THE DATA »
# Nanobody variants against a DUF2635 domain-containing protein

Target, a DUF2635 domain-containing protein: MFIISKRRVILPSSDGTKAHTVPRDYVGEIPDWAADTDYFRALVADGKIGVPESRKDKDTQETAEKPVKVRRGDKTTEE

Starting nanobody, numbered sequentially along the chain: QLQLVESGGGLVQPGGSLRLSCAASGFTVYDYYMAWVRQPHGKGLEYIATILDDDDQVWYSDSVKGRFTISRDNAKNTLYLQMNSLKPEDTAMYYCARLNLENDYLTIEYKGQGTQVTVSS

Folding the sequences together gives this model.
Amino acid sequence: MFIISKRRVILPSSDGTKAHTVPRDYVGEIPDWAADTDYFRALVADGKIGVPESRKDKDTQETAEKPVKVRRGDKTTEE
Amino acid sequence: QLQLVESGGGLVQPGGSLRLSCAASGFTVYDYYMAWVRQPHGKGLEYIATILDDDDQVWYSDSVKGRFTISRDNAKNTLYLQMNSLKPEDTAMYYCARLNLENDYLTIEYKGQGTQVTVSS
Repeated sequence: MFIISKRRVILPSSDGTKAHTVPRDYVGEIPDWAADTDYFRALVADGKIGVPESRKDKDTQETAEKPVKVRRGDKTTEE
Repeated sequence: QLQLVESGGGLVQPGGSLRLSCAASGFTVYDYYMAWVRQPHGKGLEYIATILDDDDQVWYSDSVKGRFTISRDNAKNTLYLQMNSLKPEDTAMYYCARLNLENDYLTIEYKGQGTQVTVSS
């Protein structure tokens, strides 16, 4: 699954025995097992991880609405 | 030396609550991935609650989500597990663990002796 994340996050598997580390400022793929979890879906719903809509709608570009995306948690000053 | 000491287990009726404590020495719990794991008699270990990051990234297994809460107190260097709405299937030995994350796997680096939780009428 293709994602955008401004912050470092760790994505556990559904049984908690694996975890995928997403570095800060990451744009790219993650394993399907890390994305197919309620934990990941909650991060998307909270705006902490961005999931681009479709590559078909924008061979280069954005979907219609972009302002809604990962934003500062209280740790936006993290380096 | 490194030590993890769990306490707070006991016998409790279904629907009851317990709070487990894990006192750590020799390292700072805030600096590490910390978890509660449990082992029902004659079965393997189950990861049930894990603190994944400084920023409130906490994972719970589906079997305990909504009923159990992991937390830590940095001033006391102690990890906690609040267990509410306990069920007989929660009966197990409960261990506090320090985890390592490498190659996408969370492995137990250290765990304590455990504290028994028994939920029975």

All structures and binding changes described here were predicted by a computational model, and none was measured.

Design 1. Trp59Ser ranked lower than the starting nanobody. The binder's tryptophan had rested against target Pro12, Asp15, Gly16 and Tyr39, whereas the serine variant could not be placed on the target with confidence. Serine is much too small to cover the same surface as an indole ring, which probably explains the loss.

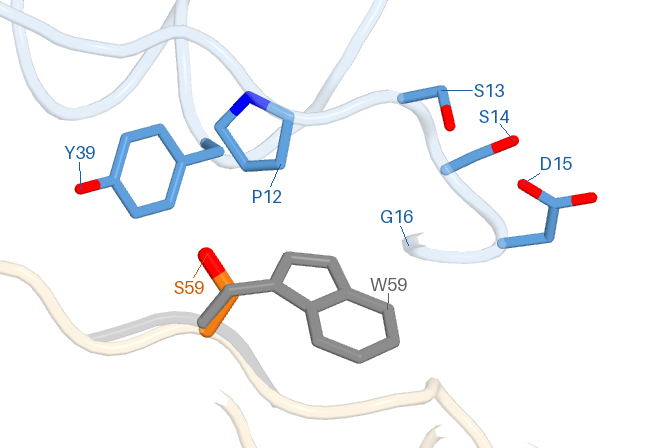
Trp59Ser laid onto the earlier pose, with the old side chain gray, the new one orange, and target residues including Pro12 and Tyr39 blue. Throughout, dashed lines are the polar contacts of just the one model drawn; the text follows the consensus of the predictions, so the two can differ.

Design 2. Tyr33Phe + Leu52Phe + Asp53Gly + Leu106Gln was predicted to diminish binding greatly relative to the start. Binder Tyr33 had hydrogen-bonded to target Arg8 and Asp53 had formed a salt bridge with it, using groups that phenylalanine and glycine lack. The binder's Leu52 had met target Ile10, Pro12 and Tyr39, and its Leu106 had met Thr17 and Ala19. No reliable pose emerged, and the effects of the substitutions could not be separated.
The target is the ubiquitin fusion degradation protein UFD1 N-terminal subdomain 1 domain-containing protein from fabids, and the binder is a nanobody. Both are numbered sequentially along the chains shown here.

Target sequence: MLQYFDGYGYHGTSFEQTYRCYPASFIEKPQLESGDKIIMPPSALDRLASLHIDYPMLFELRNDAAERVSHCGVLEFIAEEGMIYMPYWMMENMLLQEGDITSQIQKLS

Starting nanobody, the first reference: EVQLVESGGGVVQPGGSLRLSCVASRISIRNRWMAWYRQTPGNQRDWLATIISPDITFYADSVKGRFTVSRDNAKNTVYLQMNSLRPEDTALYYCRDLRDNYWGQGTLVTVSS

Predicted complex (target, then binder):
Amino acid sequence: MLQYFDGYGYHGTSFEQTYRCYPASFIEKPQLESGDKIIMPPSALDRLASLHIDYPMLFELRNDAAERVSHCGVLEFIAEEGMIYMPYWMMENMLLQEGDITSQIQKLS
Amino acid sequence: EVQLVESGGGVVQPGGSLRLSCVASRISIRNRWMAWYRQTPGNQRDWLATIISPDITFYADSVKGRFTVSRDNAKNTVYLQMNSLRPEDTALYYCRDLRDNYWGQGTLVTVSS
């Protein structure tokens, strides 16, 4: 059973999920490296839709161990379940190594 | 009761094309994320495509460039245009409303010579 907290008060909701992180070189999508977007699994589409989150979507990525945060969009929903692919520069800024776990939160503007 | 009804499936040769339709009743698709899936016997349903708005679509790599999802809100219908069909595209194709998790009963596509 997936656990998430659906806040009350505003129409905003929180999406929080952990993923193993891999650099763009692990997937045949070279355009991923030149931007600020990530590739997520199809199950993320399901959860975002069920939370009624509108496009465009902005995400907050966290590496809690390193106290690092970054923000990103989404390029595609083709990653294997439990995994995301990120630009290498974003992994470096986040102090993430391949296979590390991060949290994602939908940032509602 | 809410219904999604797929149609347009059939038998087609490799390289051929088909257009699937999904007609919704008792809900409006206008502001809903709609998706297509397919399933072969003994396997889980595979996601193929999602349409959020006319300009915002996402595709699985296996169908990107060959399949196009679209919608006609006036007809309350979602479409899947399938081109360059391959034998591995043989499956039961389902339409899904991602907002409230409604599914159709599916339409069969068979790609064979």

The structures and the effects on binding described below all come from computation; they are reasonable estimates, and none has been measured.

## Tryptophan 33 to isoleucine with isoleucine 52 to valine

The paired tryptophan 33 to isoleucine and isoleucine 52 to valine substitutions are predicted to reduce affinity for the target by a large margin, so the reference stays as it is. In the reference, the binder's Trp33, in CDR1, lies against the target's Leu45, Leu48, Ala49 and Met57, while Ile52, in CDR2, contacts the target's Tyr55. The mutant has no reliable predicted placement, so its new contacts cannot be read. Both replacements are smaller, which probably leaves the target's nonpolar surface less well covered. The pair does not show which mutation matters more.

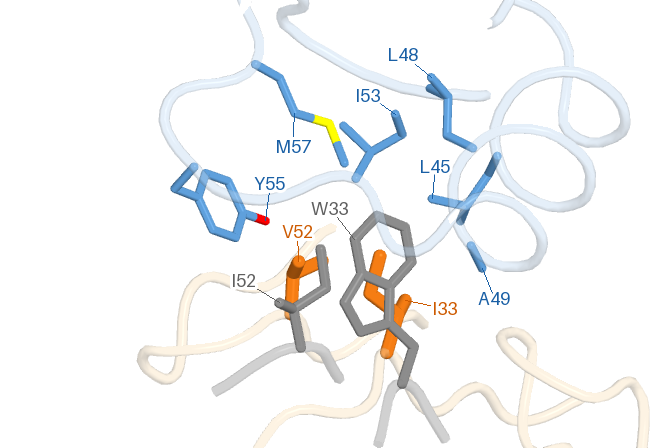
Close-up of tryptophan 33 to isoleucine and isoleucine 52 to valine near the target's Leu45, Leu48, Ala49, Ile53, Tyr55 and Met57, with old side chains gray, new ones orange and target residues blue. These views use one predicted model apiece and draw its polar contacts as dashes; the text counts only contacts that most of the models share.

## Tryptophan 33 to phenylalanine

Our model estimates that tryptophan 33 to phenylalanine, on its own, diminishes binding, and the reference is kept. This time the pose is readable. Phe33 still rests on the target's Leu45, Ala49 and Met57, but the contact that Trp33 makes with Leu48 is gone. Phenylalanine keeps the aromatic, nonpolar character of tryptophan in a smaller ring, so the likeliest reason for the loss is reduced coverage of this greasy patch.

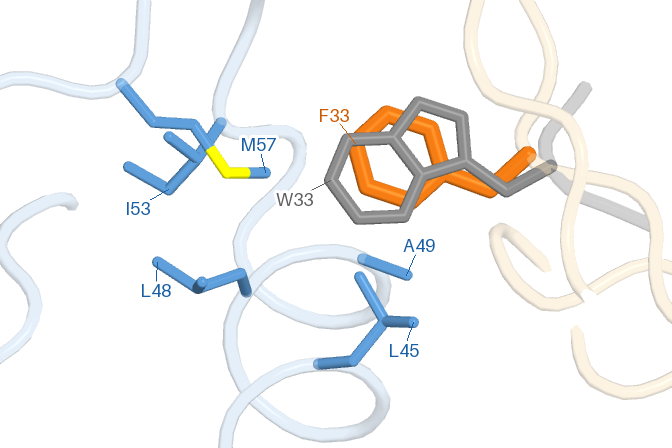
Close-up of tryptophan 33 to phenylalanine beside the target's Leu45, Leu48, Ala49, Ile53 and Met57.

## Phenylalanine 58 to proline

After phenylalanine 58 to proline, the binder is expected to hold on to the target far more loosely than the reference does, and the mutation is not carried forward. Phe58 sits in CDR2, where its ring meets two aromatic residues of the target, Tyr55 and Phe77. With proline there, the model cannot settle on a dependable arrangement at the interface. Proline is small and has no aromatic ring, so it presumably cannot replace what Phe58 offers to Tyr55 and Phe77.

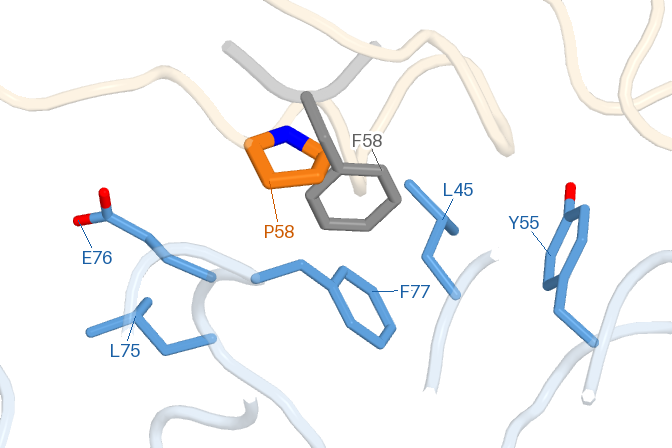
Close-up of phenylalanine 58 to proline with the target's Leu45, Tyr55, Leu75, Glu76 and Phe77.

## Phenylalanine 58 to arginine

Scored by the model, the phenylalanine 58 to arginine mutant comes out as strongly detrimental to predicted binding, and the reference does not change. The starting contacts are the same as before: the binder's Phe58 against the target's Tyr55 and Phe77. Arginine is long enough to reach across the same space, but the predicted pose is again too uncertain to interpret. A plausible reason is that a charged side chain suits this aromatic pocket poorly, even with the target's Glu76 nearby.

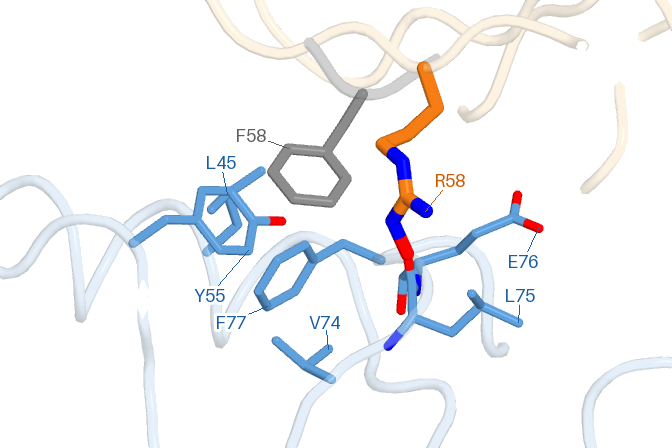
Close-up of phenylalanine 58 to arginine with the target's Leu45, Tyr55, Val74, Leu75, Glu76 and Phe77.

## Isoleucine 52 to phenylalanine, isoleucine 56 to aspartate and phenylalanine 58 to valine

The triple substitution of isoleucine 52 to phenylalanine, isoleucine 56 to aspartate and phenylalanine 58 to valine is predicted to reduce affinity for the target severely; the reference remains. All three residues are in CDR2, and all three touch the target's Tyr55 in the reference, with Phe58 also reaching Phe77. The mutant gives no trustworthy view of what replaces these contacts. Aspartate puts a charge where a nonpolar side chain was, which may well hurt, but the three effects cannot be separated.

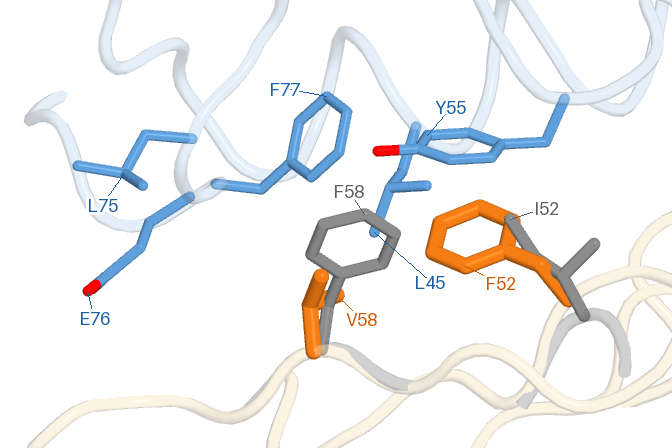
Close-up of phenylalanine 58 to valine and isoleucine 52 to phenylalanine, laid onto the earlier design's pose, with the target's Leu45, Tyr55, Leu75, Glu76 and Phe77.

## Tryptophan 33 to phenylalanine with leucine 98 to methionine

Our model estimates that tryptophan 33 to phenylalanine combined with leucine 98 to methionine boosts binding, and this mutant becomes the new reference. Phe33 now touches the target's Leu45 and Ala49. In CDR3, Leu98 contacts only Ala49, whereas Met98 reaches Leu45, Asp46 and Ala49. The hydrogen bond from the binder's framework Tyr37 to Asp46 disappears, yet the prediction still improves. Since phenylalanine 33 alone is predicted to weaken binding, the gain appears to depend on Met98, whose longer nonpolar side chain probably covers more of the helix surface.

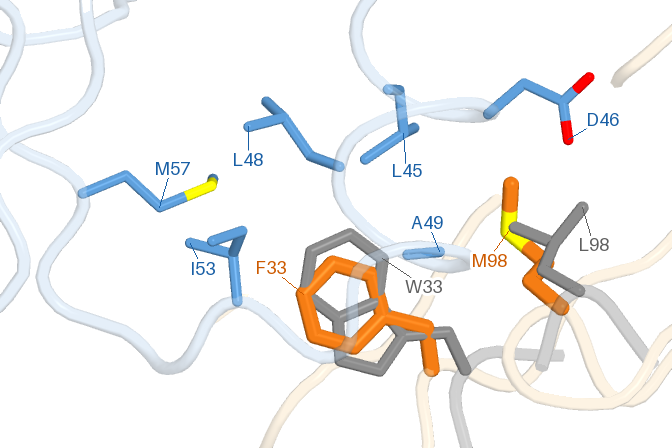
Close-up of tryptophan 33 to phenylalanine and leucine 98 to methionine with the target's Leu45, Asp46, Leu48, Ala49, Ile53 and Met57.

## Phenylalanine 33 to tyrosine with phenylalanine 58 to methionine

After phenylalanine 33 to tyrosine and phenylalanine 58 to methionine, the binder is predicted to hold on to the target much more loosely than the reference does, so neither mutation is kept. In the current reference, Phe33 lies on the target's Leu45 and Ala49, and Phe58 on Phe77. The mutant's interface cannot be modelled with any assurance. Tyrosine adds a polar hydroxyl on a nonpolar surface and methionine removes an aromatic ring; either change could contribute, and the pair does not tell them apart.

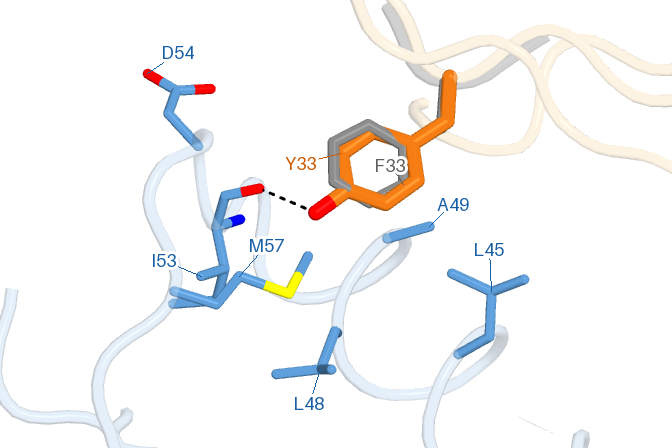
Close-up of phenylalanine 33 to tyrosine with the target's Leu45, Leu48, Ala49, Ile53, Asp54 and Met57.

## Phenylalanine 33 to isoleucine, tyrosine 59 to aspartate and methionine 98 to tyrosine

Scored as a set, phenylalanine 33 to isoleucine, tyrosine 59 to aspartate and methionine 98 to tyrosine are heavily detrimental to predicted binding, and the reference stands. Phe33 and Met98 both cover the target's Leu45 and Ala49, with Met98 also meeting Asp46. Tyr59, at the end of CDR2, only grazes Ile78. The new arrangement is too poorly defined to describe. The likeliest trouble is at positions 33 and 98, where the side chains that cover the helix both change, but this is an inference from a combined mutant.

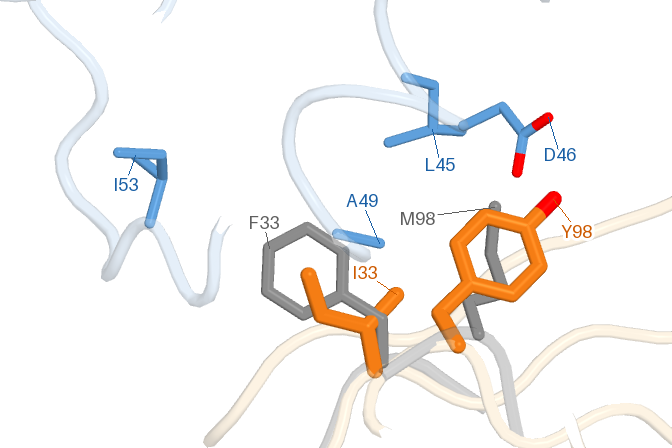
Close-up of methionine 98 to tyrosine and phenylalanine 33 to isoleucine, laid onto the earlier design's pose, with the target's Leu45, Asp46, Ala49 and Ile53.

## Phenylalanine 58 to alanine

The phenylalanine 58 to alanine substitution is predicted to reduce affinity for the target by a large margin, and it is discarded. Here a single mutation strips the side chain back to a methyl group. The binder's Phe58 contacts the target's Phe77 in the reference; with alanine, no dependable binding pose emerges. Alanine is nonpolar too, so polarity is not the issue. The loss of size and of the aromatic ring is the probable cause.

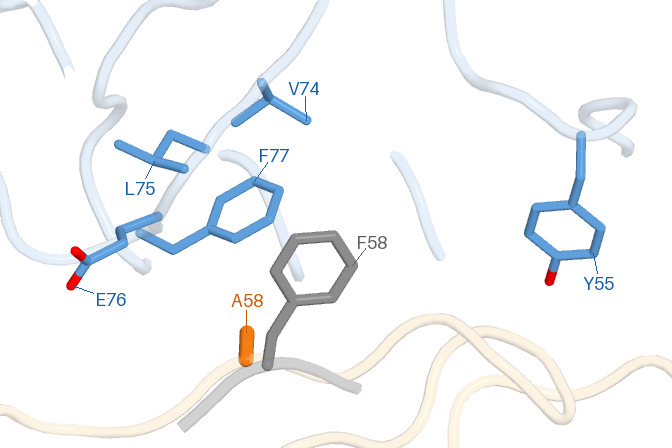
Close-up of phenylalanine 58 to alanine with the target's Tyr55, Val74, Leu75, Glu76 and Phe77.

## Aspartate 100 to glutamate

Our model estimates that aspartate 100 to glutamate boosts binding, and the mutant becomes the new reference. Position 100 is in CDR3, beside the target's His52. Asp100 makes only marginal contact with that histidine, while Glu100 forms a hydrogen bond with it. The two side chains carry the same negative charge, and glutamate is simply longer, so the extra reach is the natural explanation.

THE PROBLEM »
Output the lines above between the one holding "The structures and" and the one holding "The paired tryptophan", inclusive, with nothing before or after them.

EXERCISE RESPONSE »
The structures and the effects on binding described below all come from computation; they are reasonable estimates, and none has been measured.

## Tryptophan 33 to isoleucine with isoleucine 52 to valine

The paired tryptophan 33 to isoleucine and isoleucine 52 to valine substitutions are predicted to reduce affinity for the target by a large margin, so the reference stays as it is. In the reference, the binder's Trp33, in CDR1, lies against the target's Leu45, Leu48, Ala49 and Met57, while Ile52, in CDR2, contacts the target's Tyr55. The mutant has no reliable predicted placement, so its new contacts cannot be read. Both replacements are smaller, which probably leaves the target's nonpolar surface less well covered. The pair does not show which mutation matters more.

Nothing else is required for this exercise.